Kiriti: Until now none of the Indian writers/poets has been awarded the Pushcart Prize. Do you think that the Indians do not produce quality English-language poetry?
Koshy: I do not know, really. The standard is very high, Kiriti. It is not easy to come among the best in a collection where poets and poems have been nominated from all over the whole English speaking world. Luck was with me that I could at least be nominated. Indians produce excellent poetry but the truth is our definition of poetry varies from that of the West, ours is more musical and based on strong emotions and feelings and spiritual nuances whereas theirs as I told you is more visual, imagistic, intellectual and figures of speech centred from the time of modernism. This could be one reason why we do not often get such prizes.
Kiriti: Nowadays poetry is being replaced by free verse. Is it due to a lack of knowledgeable poets? Or is this just a smooth transition with the passage of time?

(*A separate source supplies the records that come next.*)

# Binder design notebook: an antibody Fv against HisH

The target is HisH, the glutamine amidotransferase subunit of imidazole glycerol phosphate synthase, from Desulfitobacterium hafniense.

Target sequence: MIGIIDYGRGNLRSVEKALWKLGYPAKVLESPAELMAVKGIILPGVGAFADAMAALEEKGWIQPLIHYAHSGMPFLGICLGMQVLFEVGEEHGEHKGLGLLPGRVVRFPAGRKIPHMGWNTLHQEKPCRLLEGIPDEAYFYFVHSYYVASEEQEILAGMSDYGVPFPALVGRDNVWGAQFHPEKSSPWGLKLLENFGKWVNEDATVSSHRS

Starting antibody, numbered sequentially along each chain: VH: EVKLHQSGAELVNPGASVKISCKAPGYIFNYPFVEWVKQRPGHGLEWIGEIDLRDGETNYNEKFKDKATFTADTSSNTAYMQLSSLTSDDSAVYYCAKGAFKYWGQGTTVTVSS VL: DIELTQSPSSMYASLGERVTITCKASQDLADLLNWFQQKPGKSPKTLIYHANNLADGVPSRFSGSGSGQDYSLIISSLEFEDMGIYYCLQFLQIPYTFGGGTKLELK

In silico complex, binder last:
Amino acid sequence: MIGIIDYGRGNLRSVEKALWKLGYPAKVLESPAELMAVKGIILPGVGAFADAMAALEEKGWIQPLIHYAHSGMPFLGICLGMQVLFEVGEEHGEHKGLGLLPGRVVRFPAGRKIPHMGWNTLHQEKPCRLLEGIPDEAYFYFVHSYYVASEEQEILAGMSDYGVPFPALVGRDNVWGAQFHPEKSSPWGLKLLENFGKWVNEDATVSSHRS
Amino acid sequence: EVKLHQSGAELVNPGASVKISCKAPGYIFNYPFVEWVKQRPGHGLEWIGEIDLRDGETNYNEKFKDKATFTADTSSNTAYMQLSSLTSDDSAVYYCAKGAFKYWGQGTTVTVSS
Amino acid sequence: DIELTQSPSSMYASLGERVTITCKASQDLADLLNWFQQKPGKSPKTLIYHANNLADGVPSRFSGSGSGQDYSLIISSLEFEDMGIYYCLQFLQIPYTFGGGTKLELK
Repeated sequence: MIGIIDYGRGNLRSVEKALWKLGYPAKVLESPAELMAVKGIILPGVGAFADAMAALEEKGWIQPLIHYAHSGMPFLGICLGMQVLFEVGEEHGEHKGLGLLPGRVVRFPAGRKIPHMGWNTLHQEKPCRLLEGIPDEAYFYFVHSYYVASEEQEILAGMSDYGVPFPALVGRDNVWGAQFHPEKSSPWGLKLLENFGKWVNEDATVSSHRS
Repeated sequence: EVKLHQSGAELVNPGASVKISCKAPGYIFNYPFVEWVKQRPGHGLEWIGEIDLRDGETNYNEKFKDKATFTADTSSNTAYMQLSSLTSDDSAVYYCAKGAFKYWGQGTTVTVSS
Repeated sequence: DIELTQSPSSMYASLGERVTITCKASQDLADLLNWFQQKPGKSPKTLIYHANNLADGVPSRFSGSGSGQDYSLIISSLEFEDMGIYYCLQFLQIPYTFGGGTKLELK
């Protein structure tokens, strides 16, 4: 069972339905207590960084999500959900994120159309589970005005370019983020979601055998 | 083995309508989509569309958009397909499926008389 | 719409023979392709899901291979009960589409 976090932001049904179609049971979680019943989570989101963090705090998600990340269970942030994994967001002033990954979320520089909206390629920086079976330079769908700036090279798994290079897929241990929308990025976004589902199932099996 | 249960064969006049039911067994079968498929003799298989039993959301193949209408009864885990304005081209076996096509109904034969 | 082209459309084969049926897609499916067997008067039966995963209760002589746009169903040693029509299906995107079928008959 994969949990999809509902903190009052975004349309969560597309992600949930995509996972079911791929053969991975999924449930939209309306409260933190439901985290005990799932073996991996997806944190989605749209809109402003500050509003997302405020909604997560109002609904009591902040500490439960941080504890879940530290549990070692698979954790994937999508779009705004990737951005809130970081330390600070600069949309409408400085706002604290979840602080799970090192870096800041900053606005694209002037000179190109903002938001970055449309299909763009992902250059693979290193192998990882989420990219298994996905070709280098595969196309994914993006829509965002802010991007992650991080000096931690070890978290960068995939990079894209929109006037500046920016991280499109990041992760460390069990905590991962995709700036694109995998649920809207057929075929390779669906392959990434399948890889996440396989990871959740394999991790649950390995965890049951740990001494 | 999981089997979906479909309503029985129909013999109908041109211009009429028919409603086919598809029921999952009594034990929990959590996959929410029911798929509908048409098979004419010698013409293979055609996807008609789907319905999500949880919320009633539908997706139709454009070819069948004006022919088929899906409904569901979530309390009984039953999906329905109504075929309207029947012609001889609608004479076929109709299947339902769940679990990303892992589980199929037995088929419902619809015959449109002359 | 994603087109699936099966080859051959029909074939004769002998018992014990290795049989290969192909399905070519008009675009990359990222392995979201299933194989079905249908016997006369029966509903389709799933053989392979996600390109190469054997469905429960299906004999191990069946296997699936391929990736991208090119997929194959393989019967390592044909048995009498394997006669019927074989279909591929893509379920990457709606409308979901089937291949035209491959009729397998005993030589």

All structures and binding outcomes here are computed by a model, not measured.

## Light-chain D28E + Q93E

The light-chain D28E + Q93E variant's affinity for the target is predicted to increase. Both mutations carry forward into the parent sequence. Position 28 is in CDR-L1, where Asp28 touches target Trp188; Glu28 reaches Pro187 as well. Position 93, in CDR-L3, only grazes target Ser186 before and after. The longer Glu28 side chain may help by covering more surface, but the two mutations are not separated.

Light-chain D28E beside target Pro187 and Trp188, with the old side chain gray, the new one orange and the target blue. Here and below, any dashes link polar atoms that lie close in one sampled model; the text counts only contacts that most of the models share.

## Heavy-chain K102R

Koshy: It is a smooth transition with the passage of time that is primarily medium or technology driven but of course there is more to it than that. Verse in metre requires a lot of mastery and discipline as do forms and that kind of rigour is nowadays sacrificed as poetry does not need it so much to be powerful, or needs it only rarely. Essentially poetry as deep, musical and image centred as well as using figures of speech and being sensuous remains as its core setting it apart except in the hands of a few masters like Joyce or Beckett, from prose. For this kind of concentration of language to be brought about one does not need metre or rhyme. As for Indians metronomic lines and syllable count work better than English metre if at all they want to try for ordering. Forms too have become outdated but new ones do emerge like the five liner, and three liner a kind of free flowing haiku or tanka, you can say, becoming popular.
Kiriti: You have tried your hand at short stories as well. Was it just like that, or has this been a conscious effort on your part to try out a different genre of writing?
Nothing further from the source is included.